The Mysterious Island reads more or less like somebody novelised a few issues of Understanding Science, the sixties kids' magazine building up week by week into etc. etc. First we meet our balloonists, all chaps of good progressive stock, plus a plucky hound and an African-American man included presumably as representative of racial equality and the abolitionist cause against slavery - which is nice although Verne doesn't actually seem to give him much to say, so mostly he's just hanging around following orders and sawing up logs or whatever. Oddly, although this novel continues what I presume must have been Verne's fascination with America as a newborn civilisation doing its best to get things right, we still find some influence of the typically nineteenth century notion of class as an inherent quality; so with the African-American Nebuchadnezzar acknowledged as a roughly equal partner, we're apparently left with a gap which is quickly filled by Jupiter the orang-utan, tamed and rendered a loyal servant at least until Verne gets bored of the idea and he vanishes from sight barring a single reference near the end. I mention this only because it struck me as odd.

Our boys find themselves marooned on the island in what might be read as a re-run of Robinson Crusoe, or perhaps even an inversion. Being enlightened men they immediately throw themselves into the task of civilising the wilderness by means of all their scientific knowledge, smelting iron, making tools, even fashioning glass for their fancy cave, and with no time for Crusoe's philosophising or even much thought beyond their present circumstances. Just like the America from which they came, they're building a new world rather than looking to the horizon in hope of getting back to the old one, so there's a lot of talk about how to make rope, drain lakes, the manufacture of wire for telecommunications and so on; and against all odds, it's actually very readable, even engrossing. This I find of particular interest given the poor reputation of what has come to be regarded as Gernsbackian science-fiction, so named after the editor of Amazing Stories who favoured this kind of technologically-fixated narrative, much to the more recent annoyance of Brian Aldiss; and yet it is only a variation on what Verne wrote.

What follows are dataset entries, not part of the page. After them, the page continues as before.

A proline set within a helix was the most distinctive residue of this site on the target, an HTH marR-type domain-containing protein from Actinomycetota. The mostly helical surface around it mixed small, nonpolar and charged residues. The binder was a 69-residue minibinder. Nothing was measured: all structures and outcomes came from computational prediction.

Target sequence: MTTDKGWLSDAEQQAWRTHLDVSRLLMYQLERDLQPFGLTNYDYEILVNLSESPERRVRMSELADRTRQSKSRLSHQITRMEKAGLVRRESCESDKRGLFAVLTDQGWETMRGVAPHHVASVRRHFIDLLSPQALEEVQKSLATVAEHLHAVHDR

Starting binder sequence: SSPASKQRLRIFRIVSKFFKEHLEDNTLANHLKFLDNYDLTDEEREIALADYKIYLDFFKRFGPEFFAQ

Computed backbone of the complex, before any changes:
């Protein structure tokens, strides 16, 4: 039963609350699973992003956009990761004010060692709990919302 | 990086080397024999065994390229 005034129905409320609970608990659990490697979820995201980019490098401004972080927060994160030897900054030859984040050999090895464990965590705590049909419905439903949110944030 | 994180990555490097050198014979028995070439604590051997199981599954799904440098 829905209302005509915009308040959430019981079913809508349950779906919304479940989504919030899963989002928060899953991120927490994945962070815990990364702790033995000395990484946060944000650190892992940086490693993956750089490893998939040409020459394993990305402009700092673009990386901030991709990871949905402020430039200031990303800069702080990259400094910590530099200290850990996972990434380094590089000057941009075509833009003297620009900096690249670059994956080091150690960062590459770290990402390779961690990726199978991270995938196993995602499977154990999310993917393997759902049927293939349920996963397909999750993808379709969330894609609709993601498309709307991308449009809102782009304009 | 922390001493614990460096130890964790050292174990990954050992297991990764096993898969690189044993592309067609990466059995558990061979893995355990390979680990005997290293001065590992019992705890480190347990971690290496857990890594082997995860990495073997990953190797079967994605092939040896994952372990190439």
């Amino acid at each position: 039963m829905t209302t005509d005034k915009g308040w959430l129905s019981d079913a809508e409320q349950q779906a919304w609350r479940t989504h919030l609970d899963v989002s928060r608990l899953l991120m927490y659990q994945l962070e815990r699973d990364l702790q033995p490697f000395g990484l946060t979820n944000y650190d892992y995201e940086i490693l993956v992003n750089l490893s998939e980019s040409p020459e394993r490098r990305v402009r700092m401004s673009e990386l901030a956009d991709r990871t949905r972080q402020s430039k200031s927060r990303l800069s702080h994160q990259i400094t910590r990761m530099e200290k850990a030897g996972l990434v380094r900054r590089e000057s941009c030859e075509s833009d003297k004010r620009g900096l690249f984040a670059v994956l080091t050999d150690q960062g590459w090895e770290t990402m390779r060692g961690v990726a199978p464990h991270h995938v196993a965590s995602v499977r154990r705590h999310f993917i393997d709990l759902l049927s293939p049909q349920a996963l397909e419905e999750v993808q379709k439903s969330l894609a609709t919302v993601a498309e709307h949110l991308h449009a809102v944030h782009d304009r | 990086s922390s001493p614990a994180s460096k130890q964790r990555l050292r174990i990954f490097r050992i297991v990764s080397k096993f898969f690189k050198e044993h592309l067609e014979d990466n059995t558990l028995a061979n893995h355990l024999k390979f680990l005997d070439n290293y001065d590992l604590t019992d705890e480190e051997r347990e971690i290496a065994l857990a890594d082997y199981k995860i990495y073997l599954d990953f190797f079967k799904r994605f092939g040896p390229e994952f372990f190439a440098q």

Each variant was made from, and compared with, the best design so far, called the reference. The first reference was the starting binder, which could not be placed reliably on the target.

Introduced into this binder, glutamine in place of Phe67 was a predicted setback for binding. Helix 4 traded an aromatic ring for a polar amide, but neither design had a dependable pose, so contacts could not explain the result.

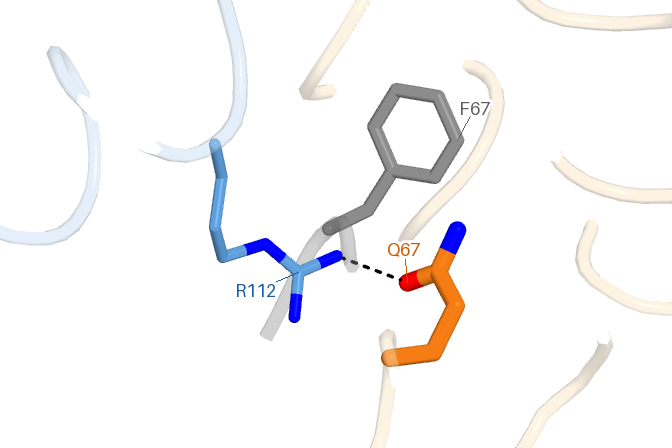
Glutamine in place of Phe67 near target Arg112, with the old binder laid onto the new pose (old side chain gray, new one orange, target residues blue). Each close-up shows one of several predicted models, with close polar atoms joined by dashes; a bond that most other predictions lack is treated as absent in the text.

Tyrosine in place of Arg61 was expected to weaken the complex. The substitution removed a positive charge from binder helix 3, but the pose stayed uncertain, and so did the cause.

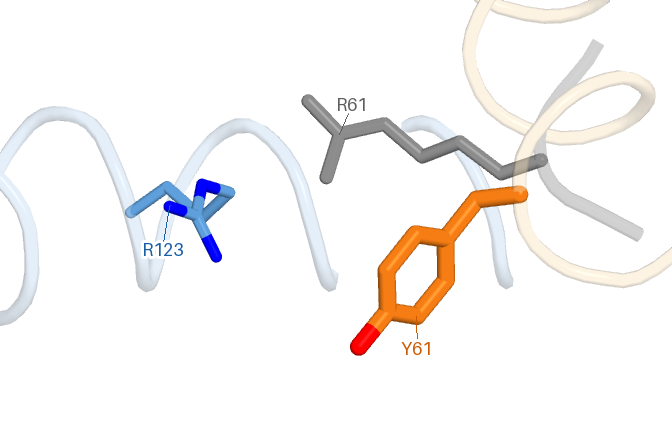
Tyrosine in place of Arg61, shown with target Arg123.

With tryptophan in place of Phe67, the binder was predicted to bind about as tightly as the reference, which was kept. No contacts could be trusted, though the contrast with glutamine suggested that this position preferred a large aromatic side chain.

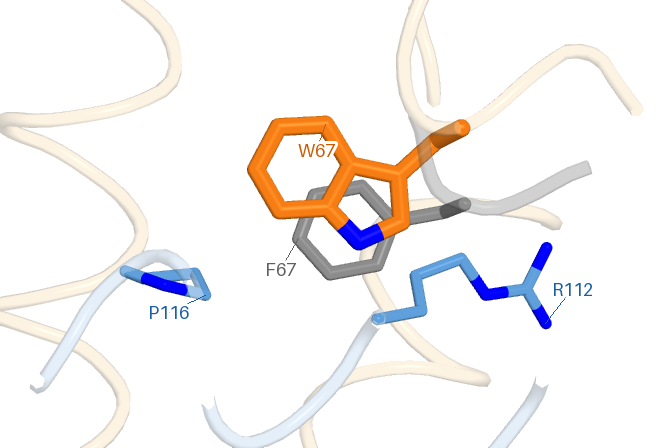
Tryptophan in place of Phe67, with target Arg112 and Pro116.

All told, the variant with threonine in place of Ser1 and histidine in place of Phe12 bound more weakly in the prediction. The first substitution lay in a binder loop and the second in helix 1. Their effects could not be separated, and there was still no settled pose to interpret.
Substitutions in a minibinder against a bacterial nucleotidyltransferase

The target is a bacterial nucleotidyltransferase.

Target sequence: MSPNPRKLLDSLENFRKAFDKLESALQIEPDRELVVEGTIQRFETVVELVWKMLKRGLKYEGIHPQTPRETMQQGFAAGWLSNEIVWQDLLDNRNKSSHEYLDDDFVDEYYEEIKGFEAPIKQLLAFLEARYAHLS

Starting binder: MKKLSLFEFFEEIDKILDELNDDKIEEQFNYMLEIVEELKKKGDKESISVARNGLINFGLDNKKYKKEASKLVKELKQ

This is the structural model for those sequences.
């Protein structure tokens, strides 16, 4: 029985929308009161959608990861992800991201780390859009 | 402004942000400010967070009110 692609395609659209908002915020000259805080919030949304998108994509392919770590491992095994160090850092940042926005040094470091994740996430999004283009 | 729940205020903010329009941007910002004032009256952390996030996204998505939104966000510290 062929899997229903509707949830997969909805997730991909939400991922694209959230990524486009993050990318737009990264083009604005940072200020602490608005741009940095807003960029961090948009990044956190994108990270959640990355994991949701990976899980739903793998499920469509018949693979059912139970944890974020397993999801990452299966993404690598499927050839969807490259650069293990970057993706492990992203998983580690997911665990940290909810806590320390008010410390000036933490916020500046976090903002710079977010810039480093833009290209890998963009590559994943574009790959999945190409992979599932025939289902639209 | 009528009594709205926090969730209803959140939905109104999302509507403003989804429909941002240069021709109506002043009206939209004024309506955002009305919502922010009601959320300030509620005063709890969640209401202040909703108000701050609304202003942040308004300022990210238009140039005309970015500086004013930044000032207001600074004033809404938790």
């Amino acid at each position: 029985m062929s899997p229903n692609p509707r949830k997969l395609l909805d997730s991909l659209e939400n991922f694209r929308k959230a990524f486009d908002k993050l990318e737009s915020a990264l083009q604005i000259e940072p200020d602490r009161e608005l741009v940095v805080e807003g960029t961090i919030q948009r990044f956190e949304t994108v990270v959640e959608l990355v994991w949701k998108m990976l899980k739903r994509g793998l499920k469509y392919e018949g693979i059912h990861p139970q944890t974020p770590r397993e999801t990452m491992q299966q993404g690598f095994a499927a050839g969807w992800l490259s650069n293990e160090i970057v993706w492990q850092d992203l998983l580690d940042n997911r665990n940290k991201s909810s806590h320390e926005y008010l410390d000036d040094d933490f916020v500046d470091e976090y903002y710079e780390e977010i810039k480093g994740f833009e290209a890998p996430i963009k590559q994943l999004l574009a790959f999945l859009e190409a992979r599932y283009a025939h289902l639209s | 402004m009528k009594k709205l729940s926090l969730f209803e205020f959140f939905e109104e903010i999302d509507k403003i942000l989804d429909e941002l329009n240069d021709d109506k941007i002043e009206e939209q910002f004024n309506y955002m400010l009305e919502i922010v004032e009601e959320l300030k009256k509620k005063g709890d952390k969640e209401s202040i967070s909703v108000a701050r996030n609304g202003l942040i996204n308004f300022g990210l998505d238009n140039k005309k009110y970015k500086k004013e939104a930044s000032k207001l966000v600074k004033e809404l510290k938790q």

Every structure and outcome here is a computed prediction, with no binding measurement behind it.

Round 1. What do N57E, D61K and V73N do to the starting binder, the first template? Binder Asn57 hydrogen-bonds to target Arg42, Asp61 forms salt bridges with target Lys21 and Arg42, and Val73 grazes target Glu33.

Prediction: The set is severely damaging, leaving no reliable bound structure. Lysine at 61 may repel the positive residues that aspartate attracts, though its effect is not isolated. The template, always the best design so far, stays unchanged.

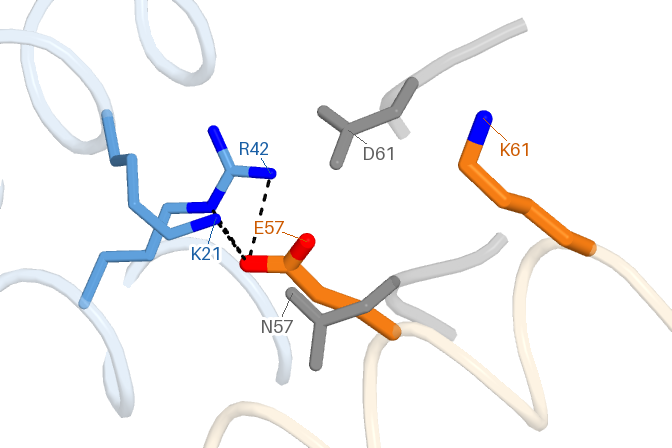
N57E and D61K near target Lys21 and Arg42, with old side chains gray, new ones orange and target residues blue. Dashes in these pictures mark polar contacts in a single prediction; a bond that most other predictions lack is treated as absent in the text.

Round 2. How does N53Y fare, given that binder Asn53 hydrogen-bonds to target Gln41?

The Mysterious Island is additionally a sequel of sorts to Twenty Thousand Leagues Under the Sea in so much as that it ends with Captain Nemo revealed as the hidden author of certain mysterious occurrences on the island. This conclusion feels a little tagged on given the mysterious occurrences having been mostly underwhelming, but I suppose it keeps the novel from being a couple of hundred pages about the best way to build a boat. There's a possibility that Bair's translation may lose some of the poetry of the original because I otherwise have to wonder why this should be regarded as a classic. This isn't so much a criticism of any failings it may have so much as to acknowledge that it doesn't really do very much as a narrative; but then for something which doesn't do very much, it's nevertheless a highly satisfying read.